Public Regulation Commission chairman and District 5 representative Ben Hall said New Mexico legislators took away the commission’s jurisdictional authority to regulate the finances of the state’s 16 rural electric co-ops several years ago.
But, he said, they are still responsible for regulating the service the utility provides to its members/customers.
“The PRC is here to do what we can but our hands are kind of tied. But we are willing to help anybody that needs help,” he said. “I wish I could do more.”
As of January 2011, the SEC capital credit account had more than $19 million, but in 2013 the co-op paid out nearly $1.5 million to cover retired capital credits.
He said although the money is owed to members he “doubts that it is there.”
Hall said it is standard operating procedure for a co-op to take 20 or 30 years to refund capital credits.
All the money that the utility doesn’t return to members, for any reason, is placed in a special account that is used to provide seven $500 scholarships to area students each semester.
Mayor Ravi Bhasker said the council appreciates input from both the community and elected officials.
“We are just trying to formulate this franchise agreement, and we certainly appreciate this kind of illumination and transparency that we aren’t getting from this co-op,” Bhasker said.
The upcoming franchise agreement will replace the franchise agreement that expired in 2009.
Councilor Mike Olguin Jr. said he isn’t certain but he believes the co-op agreement was allowed to expire to give the utility provider time to implement much needed reforms.

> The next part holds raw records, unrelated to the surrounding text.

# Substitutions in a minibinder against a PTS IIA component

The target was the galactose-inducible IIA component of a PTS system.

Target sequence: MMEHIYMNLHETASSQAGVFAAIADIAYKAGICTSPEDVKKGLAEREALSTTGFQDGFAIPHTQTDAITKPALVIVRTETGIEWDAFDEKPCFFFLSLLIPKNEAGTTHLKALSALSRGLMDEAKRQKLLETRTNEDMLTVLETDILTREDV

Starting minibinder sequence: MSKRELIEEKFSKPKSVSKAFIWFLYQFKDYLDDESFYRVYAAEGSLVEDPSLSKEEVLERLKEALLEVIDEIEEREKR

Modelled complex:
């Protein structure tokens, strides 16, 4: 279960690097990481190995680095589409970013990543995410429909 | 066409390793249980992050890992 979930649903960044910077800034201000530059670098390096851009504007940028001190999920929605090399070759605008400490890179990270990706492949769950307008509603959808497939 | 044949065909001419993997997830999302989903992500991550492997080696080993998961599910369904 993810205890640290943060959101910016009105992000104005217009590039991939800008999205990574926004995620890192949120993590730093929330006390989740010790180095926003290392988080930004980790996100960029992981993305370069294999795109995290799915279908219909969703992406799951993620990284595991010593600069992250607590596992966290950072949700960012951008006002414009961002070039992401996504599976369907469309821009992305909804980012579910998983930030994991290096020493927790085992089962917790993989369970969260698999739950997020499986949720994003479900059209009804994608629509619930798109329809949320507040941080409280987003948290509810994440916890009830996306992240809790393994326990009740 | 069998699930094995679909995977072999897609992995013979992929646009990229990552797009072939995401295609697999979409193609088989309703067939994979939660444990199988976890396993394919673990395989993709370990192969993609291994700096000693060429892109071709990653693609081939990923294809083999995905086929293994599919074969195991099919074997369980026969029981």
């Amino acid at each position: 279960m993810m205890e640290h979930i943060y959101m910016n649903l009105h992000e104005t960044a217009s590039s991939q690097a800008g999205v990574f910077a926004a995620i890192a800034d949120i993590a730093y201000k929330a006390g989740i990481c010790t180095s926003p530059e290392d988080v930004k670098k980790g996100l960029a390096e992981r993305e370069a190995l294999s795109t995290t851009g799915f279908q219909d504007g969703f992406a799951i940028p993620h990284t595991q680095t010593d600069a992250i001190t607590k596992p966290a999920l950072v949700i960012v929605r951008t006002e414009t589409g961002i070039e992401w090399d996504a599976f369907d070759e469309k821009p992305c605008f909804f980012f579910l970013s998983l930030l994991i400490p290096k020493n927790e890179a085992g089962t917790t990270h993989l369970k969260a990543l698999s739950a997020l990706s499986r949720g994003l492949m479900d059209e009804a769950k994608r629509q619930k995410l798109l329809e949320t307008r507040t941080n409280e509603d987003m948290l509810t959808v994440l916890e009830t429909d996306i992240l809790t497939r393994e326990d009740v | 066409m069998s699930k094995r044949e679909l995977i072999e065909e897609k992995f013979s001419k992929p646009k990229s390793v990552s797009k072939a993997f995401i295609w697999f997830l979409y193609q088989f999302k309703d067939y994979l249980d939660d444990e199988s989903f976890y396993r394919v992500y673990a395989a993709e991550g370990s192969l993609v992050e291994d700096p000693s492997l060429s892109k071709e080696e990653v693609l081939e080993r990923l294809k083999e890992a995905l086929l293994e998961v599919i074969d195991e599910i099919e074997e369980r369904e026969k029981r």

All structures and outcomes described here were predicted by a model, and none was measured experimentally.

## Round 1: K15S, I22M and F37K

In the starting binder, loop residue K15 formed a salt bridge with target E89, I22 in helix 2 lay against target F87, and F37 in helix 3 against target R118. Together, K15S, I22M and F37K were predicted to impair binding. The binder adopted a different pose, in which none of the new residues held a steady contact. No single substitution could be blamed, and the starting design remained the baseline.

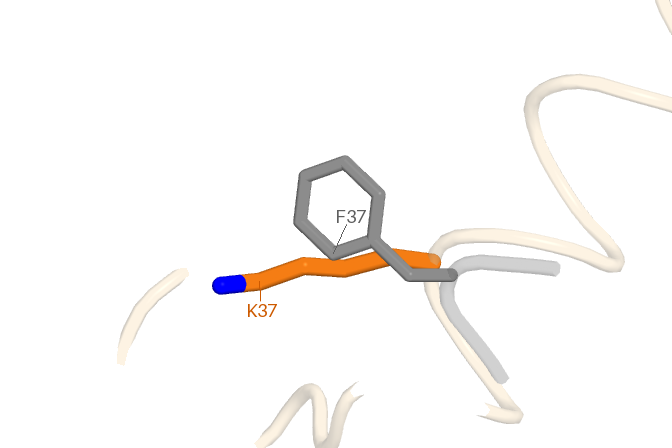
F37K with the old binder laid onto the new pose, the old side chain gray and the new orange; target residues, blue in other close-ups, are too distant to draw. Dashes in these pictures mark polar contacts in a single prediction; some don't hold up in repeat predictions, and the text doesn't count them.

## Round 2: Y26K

The utility recently implemented several bylaw reforms which included a reduction in compensation for trustees and reducing the number of trustees on the board from 11 to five.
Olguin said he supports the idea of drafting short-term franchise agreements as a way of monitoring the utility’s business practices.

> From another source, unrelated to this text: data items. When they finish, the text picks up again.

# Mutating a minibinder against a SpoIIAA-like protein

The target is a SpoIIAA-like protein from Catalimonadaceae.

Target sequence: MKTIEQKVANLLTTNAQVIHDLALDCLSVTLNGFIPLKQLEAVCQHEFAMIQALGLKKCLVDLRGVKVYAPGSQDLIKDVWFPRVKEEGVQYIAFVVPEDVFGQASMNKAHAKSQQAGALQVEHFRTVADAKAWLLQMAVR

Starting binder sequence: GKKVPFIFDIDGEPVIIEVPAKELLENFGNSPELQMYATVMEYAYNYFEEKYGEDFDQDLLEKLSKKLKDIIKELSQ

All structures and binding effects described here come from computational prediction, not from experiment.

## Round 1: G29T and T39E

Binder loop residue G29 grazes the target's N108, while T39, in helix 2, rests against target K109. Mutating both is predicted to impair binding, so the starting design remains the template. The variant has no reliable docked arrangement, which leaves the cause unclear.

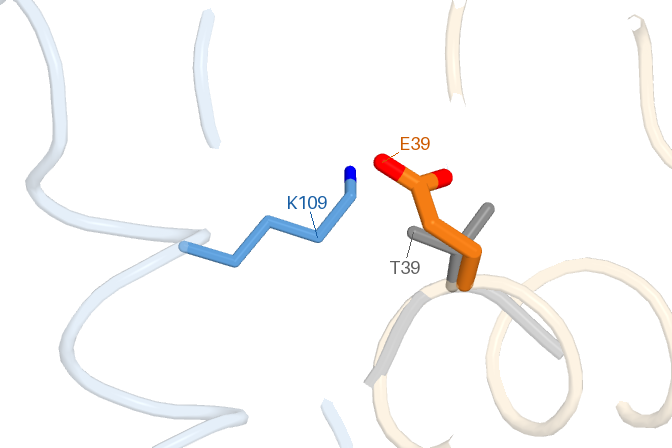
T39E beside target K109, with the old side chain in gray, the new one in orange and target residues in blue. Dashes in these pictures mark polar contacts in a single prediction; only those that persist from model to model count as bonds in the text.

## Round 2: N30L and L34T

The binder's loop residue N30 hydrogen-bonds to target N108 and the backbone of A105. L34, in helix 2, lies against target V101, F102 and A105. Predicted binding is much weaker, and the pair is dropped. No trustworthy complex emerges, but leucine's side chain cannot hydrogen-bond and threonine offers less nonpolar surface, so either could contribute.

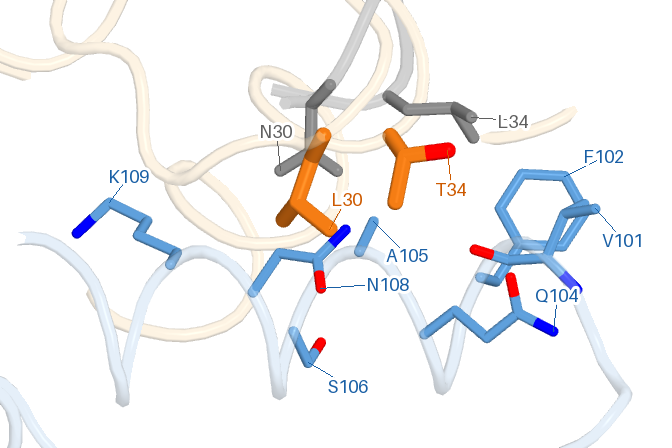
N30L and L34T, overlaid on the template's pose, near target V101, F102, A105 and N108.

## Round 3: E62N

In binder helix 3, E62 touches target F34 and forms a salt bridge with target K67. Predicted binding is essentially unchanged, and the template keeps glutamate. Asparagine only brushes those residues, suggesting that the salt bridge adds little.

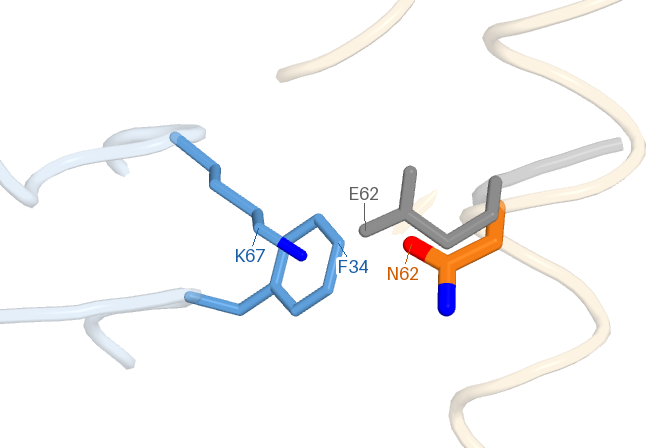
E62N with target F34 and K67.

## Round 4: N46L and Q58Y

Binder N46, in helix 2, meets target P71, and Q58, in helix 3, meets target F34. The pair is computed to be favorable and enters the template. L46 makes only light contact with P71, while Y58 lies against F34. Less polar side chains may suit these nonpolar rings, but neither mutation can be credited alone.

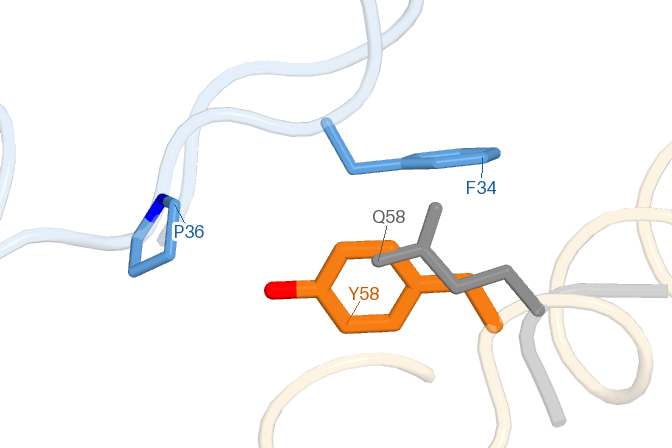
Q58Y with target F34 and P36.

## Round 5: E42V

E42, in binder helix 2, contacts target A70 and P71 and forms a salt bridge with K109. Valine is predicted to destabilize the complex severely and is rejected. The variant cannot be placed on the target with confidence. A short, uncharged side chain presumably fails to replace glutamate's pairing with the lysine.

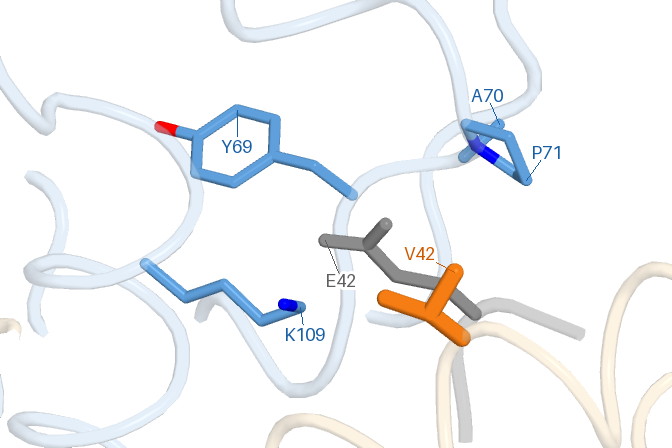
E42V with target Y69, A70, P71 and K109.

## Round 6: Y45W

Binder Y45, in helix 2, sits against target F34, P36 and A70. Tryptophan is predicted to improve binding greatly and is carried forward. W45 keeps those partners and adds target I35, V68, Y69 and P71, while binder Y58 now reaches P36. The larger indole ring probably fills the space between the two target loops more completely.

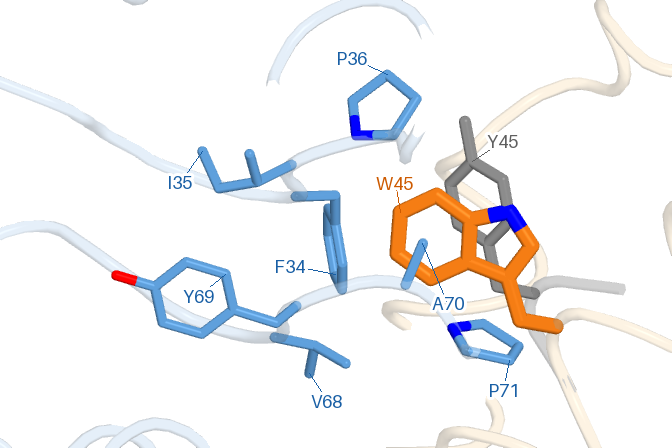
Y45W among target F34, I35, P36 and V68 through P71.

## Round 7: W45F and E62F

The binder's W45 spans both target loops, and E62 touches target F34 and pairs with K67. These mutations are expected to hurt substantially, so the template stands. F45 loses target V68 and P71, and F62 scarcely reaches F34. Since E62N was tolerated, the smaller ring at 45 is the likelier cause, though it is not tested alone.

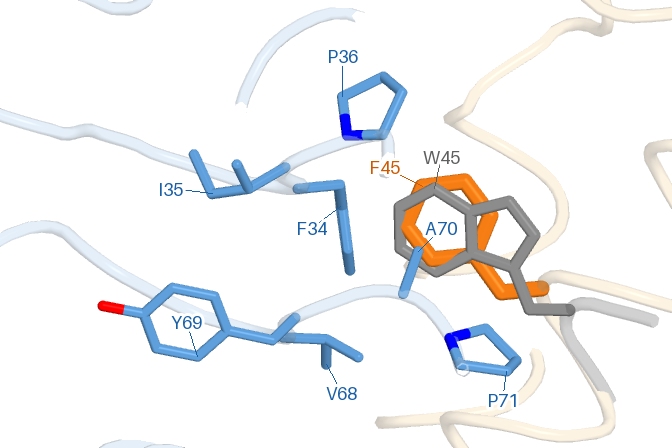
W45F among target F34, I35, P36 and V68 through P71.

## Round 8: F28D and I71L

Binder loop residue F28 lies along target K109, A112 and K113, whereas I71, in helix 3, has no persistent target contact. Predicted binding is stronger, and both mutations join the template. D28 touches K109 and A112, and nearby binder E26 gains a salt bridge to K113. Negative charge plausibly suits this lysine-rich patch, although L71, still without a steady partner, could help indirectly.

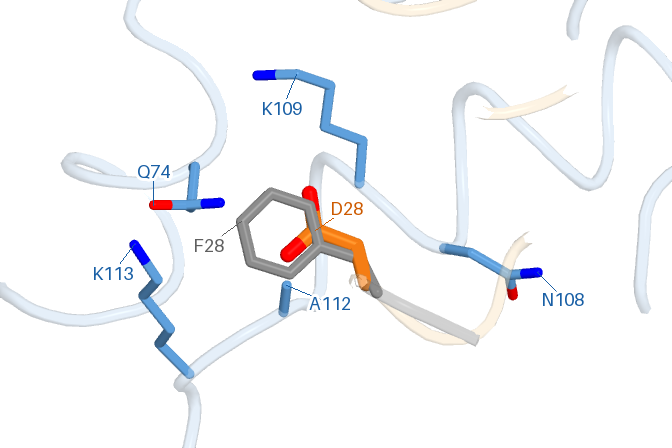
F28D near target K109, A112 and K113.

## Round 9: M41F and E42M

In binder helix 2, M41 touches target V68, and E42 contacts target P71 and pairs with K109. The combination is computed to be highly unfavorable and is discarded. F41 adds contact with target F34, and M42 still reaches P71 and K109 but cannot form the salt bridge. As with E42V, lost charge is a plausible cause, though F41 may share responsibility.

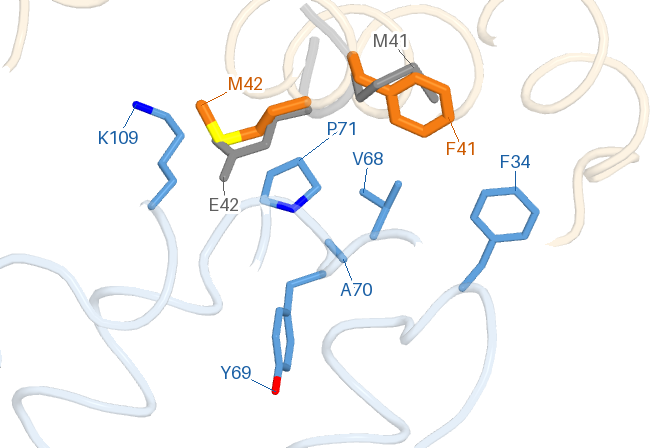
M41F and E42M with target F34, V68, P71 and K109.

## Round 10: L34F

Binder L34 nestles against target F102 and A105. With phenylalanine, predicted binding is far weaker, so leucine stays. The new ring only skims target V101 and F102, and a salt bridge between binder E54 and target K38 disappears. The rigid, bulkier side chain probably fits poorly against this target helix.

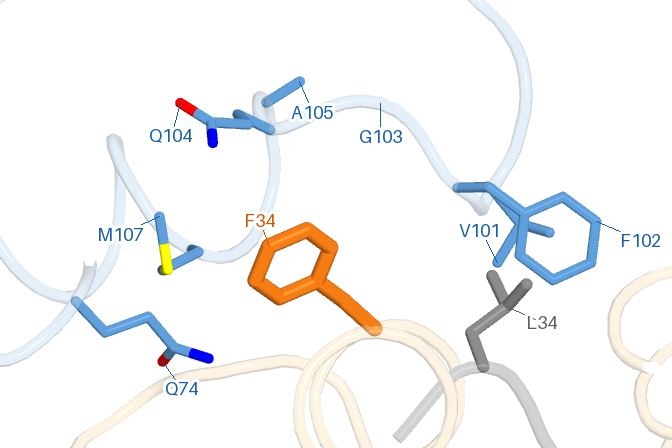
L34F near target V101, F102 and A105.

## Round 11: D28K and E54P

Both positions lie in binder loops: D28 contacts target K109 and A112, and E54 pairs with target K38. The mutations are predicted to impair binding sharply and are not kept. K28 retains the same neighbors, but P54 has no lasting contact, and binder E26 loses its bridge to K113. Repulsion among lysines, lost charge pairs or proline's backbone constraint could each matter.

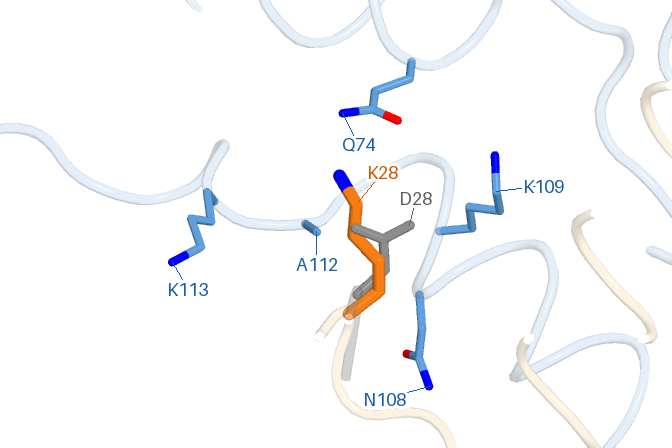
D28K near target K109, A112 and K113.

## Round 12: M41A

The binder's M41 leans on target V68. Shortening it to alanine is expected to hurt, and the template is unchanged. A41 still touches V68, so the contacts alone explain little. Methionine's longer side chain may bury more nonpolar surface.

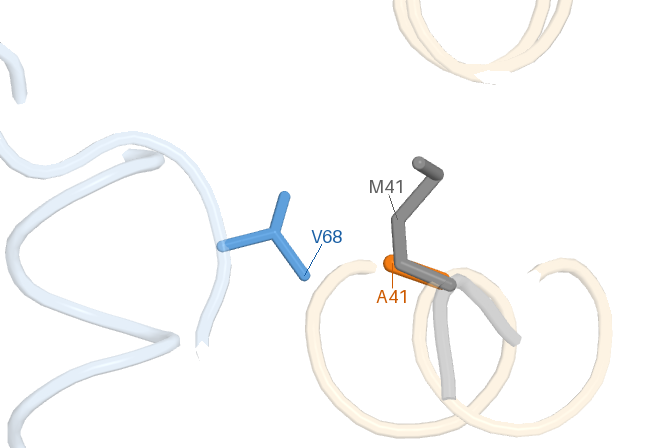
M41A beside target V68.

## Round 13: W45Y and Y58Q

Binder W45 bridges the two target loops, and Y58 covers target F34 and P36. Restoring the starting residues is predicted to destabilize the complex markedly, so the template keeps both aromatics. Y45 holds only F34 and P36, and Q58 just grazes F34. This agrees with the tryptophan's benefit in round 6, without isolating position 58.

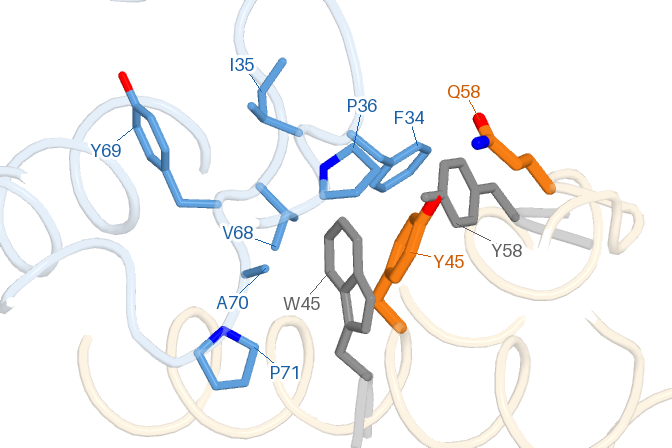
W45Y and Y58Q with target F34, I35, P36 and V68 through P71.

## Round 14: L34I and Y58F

“From what I understand of the discussion that is being held at city hall you can do it (draft franchise agreements) for a year to hash out any discrepancies,” he said.
City officials will have to eventually draft a franchise agreement that will allow Comcast and CenturyLink to access public streets and alleyways.
Franchise agreements are necessary because the state’s anti-donation clause forbids the city from allowing private companies free access to public property to conduct business.